**** MATERIAL SUPPLIED

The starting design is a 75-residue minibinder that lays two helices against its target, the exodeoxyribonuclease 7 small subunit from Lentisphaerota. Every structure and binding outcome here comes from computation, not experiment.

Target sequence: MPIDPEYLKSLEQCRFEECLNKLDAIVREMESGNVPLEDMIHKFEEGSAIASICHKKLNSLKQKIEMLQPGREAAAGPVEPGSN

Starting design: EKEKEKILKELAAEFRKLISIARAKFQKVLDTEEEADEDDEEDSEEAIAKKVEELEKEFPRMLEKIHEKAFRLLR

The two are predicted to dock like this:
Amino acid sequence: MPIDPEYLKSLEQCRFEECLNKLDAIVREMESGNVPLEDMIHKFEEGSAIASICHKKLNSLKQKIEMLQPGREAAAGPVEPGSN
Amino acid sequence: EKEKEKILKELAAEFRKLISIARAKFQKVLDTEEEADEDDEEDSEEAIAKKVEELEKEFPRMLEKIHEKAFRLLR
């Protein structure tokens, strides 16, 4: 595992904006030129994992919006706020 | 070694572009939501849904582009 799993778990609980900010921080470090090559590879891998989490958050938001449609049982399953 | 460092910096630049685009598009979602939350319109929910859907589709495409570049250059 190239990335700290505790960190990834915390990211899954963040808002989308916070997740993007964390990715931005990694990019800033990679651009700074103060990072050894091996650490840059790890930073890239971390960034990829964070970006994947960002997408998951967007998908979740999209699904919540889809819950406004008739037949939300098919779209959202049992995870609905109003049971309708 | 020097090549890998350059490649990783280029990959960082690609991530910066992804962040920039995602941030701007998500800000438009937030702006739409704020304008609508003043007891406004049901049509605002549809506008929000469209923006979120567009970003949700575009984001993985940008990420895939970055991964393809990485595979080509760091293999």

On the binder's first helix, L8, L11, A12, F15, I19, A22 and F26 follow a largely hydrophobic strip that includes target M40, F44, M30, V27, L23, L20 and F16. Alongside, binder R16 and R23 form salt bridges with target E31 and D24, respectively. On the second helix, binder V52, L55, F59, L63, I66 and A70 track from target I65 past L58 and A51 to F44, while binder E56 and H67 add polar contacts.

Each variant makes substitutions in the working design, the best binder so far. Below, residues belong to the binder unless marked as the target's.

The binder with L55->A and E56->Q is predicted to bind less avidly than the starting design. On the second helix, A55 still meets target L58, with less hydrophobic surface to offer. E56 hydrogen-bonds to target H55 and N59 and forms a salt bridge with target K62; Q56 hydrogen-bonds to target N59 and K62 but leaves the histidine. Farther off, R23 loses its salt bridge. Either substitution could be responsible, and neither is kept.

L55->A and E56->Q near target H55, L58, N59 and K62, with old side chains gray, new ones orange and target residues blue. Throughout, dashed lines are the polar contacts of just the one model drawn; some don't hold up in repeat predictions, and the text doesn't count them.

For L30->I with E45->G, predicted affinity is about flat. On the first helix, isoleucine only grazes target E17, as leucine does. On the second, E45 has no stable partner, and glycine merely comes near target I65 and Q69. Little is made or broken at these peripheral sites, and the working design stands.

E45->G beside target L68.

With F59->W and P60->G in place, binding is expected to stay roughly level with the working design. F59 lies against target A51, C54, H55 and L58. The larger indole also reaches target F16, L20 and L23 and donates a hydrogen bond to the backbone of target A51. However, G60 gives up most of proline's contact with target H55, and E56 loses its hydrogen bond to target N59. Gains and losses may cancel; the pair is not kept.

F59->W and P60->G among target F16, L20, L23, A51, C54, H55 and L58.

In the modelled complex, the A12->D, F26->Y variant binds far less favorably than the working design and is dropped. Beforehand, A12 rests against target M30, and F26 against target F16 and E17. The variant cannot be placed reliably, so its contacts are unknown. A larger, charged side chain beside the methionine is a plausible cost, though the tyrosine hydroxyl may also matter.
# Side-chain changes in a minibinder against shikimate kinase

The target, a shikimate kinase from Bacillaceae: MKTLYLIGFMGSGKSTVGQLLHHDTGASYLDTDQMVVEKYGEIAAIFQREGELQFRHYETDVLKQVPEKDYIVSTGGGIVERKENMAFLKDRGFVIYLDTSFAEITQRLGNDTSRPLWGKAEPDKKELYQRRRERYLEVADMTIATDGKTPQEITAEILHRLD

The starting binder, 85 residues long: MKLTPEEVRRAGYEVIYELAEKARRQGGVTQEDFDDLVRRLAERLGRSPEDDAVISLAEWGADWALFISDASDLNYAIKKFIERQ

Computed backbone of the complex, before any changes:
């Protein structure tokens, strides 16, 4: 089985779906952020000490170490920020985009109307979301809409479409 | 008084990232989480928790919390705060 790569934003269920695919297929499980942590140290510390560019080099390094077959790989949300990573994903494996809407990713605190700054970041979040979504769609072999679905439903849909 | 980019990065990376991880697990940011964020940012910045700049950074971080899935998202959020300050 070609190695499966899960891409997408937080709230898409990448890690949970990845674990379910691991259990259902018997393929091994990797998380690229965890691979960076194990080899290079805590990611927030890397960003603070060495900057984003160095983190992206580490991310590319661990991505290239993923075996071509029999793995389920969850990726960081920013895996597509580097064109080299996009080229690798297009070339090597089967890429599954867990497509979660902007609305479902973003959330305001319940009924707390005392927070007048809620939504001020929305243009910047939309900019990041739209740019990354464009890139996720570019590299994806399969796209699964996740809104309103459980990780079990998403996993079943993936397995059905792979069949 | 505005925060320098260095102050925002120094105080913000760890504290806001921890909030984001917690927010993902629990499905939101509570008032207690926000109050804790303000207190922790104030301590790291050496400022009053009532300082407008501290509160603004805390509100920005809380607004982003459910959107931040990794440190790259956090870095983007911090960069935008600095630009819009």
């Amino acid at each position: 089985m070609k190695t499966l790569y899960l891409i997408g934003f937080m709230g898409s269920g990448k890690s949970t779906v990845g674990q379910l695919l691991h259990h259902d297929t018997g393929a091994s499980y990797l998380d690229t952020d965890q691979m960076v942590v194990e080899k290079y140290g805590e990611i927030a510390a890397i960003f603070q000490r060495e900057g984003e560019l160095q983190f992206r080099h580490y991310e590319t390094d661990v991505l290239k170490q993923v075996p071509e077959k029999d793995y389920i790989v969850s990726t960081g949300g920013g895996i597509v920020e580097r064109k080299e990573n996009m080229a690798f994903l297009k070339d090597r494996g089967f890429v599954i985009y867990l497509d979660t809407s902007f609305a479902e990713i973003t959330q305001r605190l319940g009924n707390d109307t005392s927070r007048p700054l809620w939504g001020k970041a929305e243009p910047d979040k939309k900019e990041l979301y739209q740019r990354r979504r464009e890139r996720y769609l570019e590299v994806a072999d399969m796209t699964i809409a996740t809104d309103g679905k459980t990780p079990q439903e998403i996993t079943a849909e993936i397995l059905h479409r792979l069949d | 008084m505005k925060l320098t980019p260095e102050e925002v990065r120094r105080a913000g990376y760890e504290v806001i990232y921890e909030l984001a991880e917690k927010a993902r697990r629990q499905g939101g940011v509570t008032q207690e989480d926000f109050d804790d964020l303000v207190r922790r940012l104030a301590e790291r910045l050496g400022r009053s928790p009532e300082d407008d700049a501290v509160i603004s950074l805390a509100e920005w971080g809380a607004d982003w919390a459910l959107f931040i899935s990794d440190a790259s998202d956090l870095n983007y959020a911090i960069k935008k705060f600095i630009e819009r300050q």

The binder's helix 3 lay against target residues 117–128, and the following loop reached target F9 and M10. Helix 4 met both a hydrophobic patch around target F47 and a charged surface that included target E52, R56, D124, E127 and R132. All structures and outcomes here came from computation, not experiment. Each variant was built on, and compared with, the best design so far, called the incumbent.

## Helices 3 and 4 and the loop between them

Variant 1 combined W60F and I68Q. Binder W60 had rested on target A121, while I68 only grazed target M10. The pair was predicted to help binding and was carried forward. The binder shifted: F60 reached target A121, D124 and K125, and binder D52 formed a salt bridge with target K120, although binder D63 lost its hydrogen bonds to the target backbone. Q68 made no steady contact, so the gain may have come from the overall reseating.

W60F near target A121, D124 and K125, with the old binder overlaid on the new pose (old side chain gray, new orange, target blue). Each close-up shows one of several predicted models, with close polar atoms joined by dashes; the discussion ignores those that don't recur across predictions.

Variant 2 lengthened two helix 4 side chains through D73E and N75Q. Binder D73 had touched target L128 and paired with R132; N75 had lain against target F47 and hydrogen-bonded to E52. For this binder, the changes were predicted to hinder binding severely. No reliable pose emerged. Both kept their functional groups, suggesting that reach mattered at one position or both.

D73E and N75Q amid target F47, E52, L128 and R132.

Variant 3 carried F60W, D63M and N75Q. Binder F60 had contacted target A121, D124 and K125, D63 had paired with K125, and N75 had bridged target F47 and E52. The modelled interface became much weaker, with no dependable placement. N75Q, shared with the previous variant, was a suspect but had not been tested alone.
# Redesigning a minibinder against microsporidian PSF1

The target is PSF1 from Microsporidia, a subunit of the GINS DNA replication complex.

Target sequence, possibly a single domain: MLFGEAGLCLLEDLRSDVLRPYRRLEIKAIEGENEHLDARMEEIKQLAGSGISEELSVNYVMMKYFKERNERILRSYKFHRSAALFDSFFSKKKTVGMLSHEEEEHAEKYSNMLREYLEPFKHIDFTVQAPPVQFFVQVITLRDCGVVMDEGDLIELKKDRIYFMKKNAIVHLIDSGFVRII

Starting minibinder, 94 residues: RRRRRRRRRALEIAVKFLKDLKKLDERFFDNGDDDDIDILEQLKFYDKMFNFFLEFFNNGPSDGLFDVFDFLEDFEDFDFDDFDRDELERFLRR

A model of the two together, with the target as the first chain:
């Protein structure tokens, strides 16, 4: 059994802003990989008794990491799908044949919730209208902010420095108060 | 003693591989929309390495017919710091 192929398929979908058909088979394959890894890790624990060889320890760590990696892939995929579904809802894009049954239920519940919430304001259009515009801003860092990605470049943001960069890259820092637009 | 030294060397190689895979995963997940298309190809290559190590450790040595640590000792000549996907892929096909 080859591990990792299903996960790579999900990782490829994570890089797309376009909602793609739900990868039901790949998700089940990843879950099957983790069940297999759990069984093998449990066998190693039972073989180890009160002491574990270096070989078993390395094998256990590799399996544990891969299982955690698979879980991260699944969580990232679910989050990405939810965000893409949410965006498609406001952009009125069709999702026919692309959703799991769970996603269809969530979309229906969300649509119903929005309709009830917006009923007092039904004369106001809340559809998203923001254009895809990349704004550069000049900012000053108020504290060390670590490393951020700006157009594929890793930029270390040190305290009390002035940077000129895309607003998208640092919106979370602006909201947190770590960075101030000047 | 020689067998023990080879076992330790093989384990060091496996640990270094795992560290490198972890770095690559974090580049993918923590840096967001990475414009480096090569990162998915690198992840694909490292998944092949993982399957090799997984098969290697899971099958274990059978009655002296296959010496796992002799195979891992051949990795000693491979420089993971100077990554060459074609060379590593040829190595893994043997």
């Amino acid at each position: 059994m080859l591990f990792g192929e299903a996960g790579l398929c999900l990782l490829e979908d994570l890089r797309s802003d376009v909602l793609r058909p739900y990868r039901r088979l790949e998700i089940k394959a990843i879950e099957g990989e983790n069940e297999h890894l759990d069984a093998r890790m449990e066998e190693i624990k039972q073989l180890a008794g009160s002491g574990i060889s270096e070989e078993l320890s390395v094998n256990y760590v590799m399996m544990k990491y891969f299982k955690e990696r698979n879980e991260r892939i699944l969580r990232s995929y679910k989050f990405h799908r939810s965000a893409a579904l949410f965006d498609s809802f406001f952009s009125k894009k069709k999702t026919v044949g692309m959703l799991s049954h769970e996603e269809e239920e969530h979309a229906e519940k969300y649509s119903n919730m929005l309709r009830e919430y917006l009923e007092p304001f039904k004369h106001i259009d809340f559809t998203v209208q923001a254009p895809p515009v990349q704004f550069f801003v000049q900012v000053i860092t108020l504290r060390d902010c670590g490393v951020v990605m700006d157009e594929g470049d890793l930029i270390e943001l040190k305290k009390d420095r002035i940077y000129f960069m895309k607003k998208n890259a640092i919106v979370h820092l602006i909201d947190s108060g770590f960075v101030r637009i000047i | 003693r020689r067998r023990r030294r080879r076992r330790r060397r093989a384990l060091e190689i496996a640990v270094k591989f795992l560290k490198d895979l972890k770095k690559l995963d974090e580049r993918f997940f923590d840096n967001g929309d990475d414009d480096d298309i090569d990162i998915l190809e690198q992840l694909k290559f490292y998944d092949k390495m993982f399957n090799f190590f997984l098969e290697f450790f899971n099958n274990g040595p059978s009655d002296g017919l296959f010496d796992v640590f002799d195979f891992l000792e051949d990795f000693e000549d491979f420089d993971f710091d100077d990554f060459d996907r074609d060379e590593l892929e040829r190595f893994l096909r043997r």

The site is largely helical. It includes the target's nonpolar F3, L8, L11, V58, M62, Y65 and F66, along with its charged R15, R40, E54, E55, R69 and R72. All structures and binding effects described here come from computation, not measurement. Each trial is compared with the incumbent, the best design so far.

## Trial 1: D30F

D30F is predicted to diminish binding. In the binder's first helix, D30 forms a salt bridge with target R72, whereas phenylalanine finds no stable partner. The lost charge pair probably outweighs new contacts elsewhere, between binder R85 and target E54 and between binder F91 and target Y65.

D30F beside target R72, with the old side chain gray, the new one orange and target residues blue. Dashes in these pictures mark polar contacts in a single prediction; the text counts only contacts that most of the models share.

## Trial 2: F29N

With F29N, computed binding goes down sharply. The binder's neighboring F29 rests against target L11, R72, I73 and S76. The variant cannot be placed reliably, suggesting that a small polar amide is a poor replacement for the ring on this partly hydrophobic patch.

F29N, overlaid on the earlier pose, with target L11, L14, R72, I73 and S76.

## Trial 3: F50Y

********

Determine the number of lines in the entries that contain "predictions", then write that number alone.

2